**Work to be completed:** Please give, exactly as they appear below, the line with "F12→D overlaid on" and every line after it through the final one, and nothing else.

**Records excerpted from a collection:**
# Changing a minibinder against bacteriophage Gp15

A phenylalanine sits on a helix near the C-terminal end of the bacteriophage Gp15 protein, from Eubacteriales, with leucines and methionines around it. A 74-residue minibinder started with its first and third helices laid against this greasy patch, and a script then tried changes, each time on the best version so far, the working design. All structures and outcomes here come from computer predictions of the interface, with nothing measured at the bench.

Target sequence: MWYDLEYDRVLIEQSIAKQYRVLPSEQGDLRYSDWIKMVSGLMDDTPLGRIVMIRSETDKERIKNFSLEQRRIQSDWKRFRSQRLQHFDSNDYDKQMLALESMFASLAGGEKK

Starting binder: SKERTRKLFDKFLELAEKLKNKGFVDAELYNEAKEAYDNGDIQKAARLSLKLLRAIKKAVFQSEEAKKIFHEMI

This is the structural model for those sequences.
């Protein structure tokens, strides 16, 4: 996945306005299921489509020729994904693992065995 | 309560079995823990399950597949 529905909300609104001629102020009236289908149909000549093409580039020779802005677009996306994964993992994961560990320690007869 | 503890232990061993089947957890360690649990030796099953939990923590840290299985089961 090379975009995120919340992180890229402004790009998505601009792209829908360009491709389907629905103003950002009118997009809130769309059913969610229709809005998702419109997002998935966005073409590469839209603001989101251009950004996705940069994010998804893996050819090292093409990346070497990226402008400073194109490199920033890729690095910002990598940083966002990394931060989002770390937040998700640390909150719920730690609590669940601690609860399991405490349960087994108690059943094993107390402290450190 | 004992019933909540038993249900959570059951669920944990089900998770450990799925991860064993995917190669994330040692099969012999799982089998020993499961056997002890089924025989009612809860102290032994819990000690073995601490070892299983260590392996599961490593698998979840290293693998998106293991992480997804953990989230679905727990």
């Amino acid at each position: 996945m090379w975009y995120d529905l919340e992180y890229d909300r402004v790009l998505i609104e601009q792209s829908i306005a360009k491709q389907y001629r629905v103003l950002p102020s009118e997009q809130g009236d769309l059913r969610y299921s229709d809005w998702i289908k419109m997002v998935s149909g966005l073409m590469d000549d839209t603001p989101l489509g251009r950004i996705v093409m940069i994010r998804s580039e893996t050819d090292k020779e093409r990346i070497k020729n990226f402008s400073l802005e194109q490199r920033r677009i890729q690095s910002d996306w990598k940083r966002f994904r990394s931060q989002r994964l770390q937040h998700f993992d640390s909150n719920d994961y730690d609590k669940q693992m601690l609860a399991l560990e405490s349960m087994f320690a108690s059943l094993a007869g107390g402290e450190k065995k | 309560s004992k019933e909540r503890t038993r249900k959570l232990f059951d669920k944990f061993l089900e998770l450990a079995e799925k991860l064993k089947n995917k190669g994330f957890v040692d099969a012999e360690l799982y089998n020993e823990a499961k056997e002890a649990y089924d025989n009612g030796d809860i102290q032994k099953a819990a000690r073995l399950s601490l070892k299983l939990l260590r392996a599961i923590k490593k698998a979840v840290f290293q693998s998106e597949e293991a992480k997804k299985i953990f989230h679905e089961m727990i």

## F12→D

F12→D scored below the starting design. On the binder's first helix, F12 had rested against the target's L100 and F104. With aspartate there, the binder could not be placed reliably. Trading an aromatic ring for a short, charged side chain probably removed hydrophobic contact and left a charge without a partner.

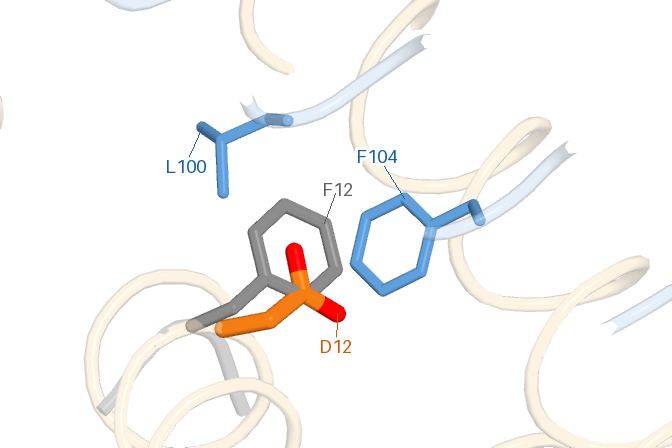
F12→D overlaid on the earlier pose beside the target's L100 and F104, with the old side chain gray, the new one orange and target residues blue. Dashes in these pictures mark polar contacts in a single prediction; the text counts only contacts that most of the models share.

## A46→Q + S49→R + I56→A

**Task solution:**
F12→D overlaid on the earlier pose beside the target's L100 and F104, with the old side chain gray, the new one orange and target residues blue. Dashes in these pictures mark polar contacts in a single prediction; the text counts only contacts that most of the models share.

## A46→Q + S49→R + I56→A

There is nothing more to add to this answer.